Iranian president threatens to revitalize nuclear program
TEHRAN— Iran’s president warned Tuesday that it could ramp up its nuclear program and quickly achieve a more advanced level if the U.S. continues “threats and sanctions” against the country, which signed a landmark nuclear accord with world powers in 2015.
Hassan Rouhani’s remarks to lawmakers were his most direct warning that the deal could fall apart, and risked ratcheting up tensions with the United States. U.S. President Donald Trump has repeatedly said he wants to scuttle the accord, which limited Iran’s ability to produce a nuclear weapon while ending most sanctions against it.
Iran’s parliament voted this week to increase spending on the country’s ballistic missile program and the foreign operations of its paramilitary Revolutionary Guard. The move came in response to U.S. legislation passed this month imposing mandatory penalties on people involved in Iran’s ballistic missile program and anyone who does business with them.
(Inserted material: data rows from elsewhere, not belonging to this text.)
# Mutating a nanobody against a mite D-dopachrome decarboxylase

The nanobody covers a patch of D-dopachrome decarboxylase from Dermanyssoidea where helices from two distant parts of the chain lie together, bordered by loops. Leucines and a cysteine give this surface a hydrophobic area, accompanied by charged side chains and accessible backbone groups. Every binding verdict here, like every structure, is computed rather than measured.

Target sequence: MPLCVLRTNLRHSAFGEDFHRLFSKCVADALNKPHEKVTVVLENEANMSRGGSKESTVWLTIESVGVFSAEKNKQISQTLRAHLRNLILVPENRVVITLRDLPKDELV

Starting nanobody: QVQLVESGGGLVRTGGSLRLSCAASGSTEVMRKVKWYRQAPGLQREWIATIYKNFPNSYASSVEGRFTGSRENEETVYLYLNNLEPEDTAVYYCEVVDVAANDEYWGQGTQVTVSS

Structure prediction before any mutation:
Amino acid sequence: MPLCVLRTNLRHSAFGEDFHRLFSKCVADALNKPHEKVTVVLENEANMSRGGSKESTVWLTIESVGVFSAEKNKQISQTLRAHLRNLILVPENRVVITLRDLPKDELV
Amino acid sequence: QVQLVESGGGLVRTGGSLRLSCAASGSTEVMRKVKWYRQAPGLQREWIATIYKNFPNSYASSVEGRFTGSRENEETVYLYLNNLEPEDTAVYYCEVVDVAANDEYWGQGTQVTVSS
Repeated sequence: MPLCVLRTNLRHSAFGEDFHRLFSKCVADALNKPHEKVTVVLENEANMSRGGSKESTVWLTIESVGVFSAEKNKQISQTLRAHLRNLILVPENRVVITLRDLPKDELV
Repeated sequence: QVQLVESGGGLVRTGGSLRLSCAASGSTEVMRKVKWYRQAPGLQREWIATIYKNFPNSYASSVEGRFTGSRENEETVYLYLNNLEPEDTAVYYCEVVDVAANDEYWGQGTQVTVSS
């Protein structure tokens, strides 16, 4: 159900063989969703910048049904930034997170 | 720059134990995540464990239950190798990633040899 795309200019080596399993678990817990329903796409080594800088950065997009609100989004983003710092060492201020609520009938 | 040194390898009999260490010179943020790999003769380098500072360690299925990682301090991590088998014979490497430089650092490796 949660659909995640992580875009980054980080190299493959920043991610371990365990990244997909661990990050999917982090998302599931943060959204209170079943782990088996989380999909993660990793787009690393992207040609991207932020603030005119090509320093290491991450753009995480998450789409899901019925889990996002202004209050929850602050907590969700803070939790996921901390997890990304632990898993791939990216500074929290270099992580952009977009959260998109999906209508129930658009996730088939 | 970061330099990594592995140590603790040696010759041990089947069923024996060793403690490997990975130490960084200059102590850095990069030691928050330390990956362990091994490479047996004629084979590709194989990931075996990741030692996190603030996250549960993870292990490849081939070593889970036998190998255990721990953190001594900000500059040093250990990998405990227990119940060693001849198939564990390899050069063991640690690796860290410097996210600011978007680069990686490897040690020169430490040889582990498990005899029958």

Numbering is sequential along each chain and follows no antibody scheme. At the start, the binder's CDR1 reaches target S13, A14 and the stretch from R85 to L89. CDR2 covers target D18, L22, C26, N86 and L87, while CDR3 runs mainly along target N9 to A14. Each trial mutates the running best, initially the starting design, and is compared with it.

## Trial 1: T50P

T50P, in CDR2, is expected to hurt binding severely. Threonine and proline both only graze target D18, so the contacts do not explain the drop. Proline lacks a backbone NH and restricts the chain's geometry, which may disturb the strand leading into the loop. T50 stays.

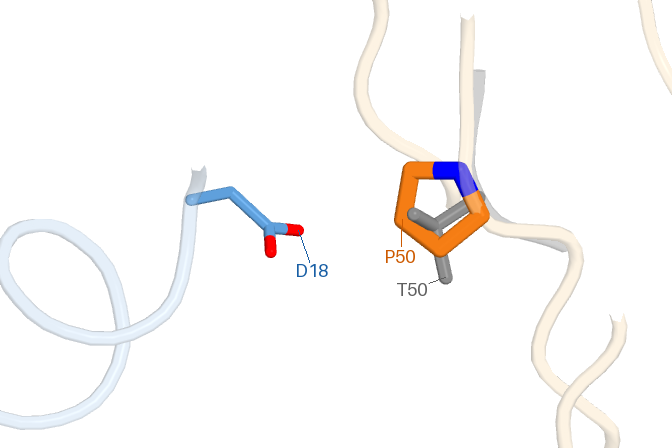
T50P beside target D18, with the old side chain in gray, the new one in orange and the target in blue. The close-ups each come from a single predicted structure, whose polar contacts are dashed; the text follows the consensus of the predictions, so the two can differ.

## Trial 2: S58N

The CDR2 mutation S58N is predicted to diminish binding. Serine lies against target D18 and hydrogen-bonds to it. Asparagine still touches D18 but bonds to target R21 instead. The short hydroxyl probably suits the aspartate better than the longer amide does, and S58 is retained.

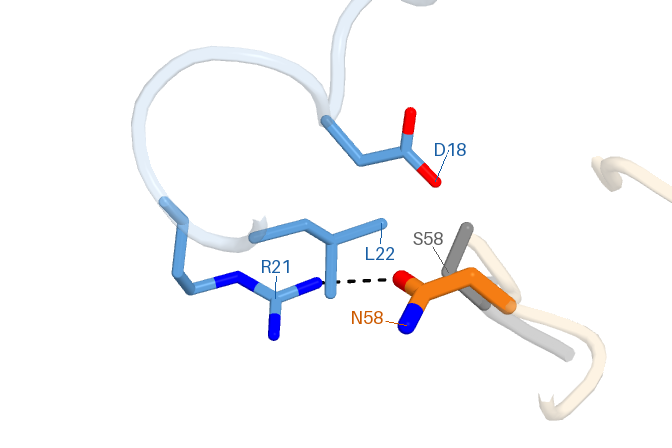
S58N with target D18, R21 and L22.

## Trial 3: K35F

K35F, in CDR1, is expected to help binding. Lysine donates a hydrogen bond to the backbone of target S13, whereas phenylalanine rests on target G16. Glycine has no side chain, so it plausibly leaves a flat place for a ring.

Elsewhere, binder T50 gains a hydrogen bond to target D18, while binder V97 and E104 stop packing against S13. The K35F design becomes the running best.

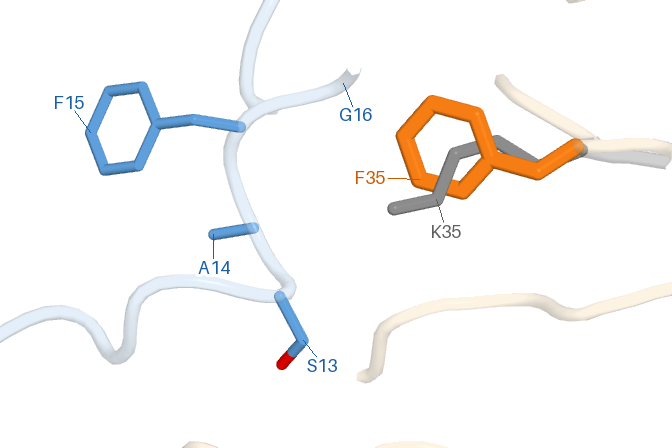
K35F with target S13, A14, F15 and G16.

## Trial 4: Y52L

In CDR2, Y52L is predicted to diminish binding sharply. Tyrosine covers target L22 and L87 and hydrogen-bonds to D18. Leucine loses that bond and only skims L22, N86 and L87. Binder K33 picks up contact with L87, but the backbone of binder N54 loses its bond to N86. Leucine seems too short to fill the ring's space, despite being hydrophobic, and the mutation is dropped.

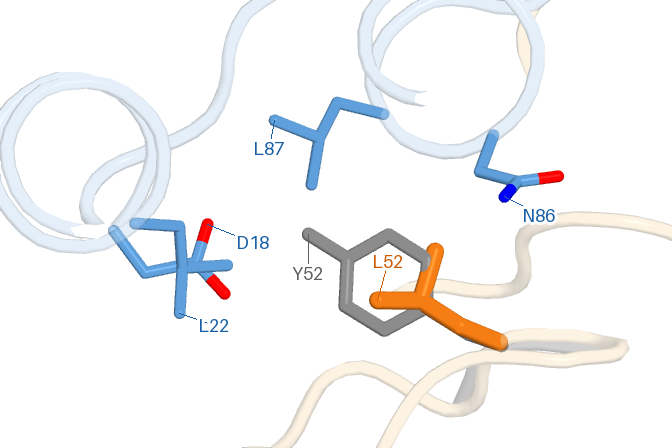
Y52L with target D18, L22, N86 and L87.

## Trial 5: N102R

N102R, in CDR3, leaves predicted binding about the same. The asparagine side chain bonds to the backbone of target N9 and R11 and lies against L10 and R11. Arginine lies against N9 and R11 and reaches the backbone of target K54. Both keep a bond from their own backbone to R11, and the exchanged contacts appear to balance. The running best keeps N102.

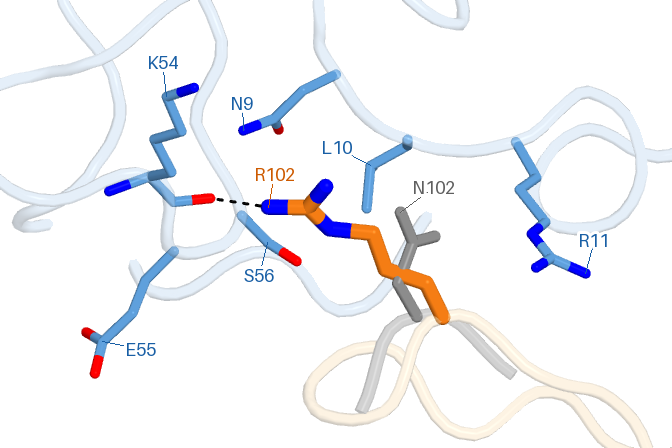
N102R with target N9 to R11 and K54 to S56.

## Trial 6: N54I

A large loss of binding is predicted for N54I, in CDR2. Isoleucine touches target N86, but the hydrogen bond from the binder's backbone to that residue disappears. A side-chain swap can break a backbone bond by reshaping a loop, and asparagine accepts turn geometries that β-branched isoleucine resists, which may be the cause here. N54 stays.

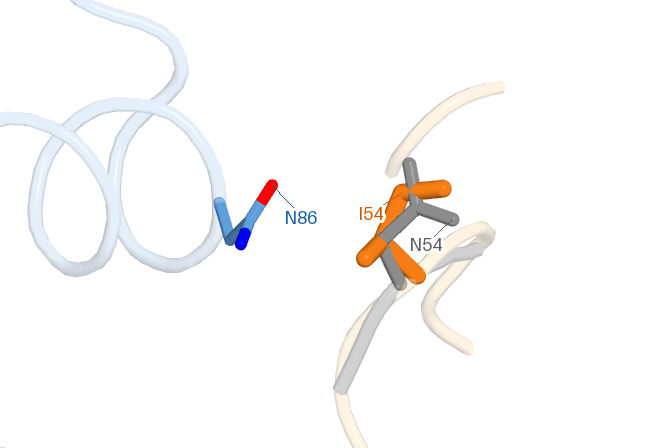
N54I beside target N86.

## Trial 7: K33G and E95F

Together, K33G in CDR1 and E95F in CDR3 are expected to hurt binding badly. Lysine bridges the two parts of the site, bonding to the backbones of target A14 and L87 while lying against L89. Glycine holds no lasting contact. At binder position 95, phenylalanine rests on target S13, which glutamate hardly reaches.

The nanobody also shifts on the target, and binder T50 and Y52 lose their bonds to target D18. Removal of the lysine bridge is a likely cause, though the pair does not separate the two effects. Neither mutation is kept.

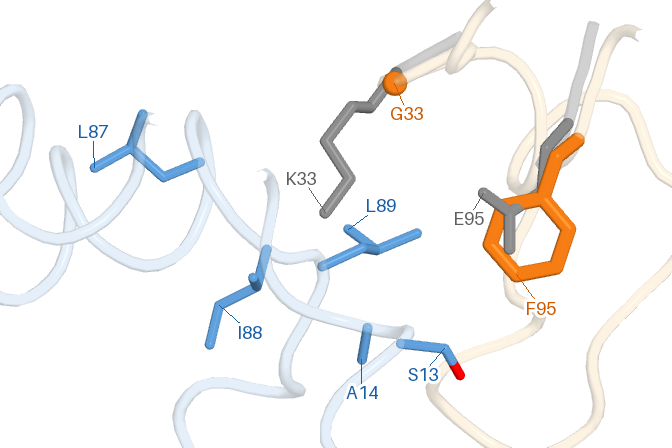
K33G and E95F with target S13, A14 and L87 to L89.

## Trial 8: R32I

The U.S. legislation also applies terrorism sanctions to the Guard and enforces an existing arms embargo.
“In an hour and a day, Iran could return to a more advanced (nuclear) level than at the beginning of the negotiations” that preceded the 2015 deal, Rouhani said, though he underlined that Iran’s preference is to remain in the accord.
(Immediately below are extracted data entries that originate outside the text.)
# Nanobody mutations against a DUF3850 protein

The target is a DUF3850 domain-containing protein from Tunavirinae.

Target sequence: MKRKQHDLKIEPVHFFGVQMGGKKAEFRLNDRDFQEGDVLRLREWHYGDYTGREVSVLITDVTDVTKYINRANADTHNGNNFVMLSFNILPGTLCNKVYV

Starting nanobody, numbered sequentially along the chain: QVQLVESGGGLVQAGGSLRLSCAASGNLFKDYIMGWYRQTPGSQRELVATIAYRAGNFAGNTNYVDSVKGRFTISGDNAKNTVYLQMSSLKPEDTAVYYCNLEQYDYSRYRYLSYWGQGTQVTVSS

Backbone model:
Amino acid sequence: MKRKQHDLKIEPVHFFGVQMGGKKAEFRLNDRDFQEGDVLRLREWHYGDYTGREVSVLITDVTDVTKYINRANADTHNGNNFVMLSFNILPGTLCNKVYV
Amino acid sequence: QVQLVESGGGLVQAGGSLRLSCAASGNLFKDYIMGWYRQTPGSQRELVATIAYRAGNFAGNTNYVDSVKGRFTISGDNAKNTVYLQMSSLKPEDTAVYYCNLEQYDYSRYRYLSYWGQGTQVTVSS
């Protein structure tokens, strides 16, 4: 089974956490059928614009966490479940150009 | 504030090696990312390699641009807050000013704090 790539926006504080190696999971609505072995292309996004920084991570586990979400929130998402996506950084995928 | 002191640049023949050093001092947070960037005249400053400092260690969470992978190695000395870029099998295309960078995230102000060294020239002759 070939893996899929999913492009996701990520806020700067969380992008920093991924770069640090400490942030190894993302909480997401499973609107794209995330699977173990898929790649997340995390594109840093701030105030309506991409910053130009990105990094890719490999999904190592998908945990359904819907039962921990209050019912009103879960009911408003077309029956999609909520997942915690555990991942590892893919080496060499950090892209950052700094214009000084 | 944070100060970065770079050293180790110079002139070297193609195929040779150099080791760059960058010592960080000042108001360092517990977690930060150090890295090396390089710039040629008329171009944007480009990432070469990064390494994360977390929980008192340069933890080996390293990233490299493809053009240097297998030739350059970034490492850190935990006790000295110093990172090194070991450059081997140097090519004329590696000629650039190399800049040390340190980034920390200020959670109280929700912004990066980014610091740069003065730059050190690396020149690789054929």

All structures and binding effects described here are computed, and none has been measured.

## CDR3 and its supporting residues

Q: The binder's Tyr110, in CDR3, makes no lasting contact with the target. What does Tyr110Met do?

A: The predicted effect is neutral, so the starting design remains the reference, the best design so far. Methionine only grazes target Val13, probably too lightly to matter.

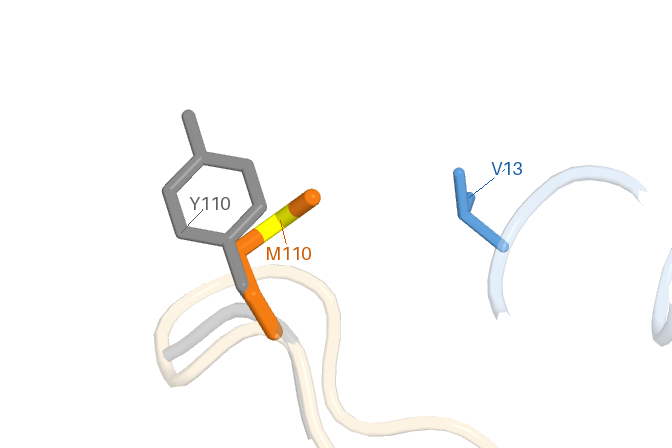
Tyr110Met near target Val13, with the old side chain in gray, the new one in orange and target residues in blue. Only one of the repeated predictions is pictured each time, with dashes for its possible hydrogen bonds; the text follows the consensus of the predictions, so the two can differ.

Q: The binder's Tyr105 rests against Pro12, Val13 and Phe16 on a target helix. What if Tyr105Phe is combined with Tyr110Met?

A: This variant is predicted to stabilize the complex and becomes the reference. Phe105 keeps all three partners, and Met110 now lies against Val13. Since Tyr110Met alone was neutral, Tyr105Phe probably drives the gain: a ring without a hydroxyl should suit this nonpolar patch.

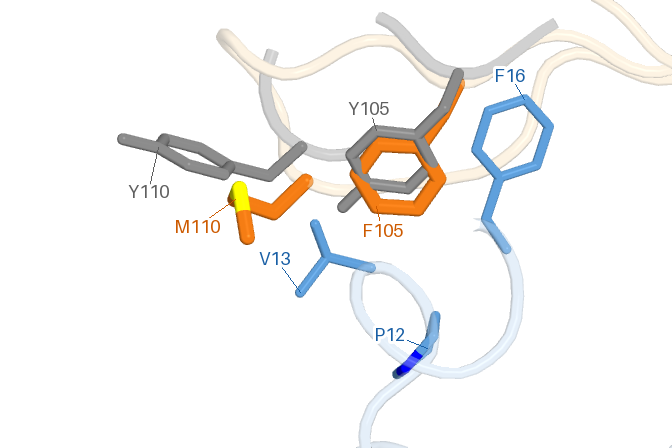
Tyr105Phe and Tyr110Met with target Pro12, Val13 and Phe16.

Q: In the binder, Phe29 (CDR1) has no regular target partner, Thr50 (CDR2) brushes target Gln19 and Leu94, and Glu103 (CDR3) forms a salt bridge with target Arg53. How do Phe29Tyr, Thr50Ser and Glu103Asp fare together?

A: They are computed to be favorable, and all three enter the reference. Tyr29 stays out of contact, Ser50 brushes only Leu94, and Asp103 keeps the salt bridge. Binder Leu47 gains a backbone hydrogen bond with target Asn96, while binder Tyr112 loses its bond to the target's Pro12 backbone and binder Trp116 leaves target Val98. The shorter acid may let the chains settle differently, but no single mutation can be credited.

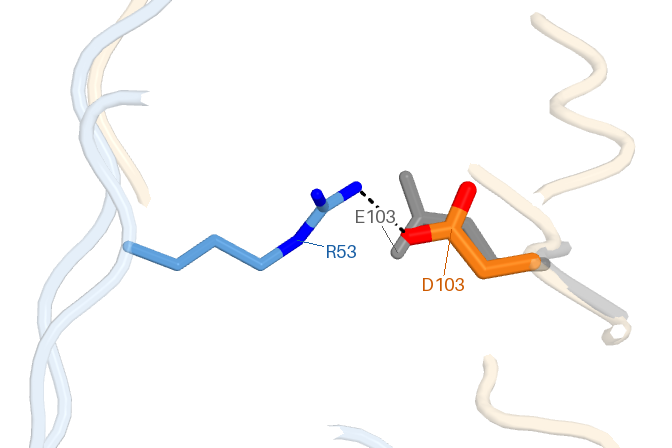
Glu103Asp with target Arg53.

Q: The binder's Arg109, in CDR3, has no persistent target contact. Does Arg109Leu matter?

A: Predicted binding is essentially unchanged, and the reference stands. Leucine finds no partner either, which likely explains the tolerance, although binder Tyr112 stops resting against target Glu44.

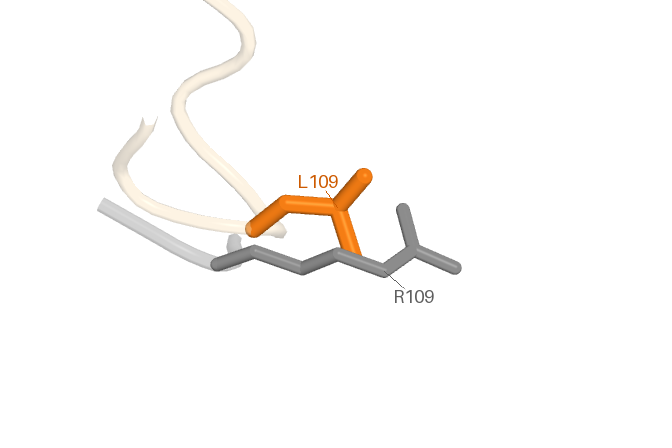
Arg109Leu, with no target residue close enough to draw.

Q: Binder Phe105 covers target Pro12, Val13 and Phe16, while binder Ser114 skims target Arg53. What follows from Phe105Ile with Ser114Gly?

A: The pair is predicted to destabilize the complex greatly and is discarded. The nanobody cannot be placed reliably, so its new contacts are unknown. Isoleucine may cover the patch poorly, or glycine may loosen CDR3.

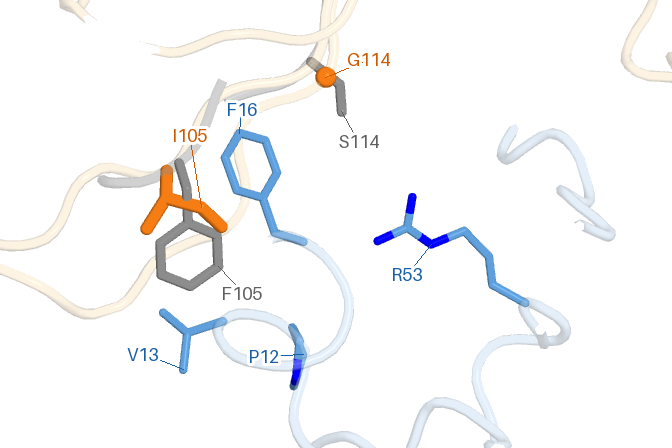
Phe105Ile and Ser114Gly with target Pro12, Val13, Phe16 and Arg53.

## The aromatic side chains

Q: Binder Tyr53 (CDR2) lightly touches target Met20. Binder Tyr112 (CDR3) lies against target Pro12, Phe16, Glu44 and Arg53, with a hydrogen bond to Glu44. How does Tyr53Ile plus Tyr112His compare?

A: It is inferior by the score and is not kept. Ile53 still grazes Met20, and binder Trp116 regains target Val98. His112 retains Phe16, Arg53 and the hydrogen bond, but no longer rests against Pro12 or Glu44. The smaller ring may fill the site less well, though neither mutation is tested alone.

The manoeuvring around the Iran deal comes as tensions have skyrocketed between the U.S and North Korea, which has tested nuclear weapons and threatened in recent weeks to fire a ballistic missile into the waters off the U.S. territory of Guam.
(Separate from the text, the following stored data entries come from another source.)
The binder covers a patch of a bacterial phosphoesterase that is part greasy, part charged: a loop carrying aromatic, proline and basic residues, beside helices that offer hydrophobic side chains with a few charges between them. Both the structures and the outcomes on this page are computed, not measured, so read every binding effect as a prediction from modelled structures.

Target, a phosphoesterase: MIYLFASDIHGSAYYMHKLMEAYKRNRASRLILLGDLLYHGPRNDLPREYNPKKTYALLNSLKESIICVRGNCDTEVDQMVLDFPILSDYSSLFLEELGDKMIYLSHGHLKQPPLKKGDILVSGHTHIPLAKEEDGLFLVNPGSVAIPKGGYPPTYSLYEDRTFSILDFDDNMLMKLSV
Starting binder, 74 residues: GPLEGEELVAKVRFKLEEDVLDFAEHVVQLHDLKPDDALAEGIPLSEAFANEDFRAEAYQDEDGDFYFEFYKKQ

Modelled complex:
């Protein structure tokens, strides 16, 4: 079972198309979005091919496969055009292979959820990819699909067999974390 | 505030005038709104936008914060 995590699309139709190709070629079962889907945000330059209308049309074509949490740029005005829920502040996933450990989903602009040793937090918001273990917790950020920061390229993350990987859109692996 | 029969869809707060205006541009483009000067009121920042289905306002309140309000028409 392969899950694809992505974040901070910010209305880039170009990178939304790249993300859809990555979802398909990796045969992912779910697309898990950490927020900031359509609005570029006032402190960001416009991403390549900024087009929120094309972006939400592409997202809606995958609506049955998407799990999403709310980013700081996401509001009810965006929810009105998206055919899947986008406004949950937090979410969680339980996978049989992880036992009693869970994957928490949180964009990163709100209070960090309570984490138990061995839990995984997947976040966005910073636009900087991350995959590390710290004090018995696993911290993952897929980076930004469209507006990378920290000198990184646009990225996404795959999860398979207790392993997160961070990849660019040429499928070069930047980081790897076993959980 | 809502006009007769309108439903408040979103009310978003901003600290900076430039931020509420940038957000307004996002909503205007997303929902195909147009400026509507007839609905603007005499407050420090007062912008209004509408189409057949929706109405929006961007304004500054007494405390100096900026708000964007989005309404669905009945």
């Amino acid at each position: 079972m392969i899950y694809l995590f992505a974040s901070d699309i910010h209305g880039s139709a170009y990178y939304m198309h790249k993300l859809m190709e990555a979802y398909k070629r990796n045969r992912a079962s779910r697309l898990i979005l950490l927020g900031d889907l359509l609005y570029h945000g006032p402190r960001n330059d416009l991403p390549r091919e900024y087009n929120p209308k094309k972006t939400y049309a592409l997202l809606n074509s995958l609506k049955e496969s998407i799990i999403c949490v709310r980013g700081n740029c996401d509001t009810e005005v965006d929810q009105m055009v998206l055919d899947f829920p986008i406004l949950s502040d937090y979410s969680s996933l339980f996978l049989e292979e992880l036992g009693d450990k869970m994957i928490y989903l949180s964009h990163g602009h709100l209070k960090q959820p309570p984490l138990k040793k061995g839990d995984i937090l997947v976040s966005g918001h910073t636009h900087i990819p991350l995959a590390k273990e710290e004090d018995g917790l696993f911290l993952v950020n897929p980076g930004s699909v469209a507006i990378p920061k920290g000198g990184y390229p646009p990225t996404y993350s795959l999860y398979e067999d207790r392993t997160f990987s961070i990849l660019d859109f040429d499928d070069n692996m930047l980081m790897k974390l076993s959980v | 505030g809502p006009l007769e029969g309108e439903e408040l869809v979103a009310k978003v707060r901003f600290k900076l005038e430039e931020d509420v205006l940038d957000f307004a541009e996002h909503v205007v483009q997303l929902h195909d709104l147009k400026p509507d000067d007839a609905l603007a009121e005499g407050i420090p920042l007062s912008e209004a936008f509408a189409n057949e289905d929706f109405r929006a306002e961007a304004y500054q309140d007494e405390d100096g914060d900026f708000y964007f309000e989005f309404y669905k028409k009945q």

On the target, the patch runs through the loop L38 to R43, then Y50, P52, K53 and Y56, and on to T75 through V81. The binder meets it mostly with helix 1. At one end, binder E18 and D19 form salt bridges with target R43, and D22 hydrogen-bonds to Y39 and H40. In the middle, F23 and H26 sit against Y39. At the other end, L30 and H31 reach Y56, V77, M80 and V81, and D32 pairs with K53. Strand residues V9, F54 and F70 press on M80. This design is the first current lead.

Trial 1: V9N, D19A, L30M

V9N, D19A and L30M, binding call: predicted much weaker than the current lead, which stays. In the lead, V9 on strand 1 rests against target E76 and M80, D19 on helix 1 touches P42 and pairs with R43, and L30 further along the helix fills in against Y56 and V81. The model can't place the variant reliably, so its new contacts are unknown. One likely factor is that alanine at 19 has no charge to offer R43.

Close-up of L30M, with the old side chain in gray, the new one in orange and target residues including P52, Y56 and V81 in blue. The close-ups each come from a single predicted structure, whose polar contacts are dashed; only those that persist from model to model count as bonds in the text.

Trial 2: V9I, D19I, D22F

The agreement between Iran and world powers two years ago capped Iran’s uranium enrichment levels in return for the lifting of international sanctions.
The U.S. and other world powers fear Iran seeks the ability to produce atomic weapons. Iran has long denied that it seeks nuclear arms and says its nuclear program is only for peaceful purposes.
It was not immediately clear what Rouhani was referring to — and whether he meant Iran could restart centrifuges enriching uranium to higher and more dangerous levels.
He also offered no evidence of Iran’s ability to rapidly restart higher enrichment, though Iran still has its stock of centrifuges. Those devices now churn out uranium to low levels that can range from use as reactor fuel and for medical and research purposes, but could produce the levels needed for a nuclear weapon.
In December, Rouhani ordered up plans to build nuclear-powered ships, something that appears to be allowed under the nuclear deal.
“The deal was a model of the victory of peace and diplomacy over war and unilateralism,” Rouhani said. “It was Iran’s preference, but it was not and will not remain Iran’s only option.”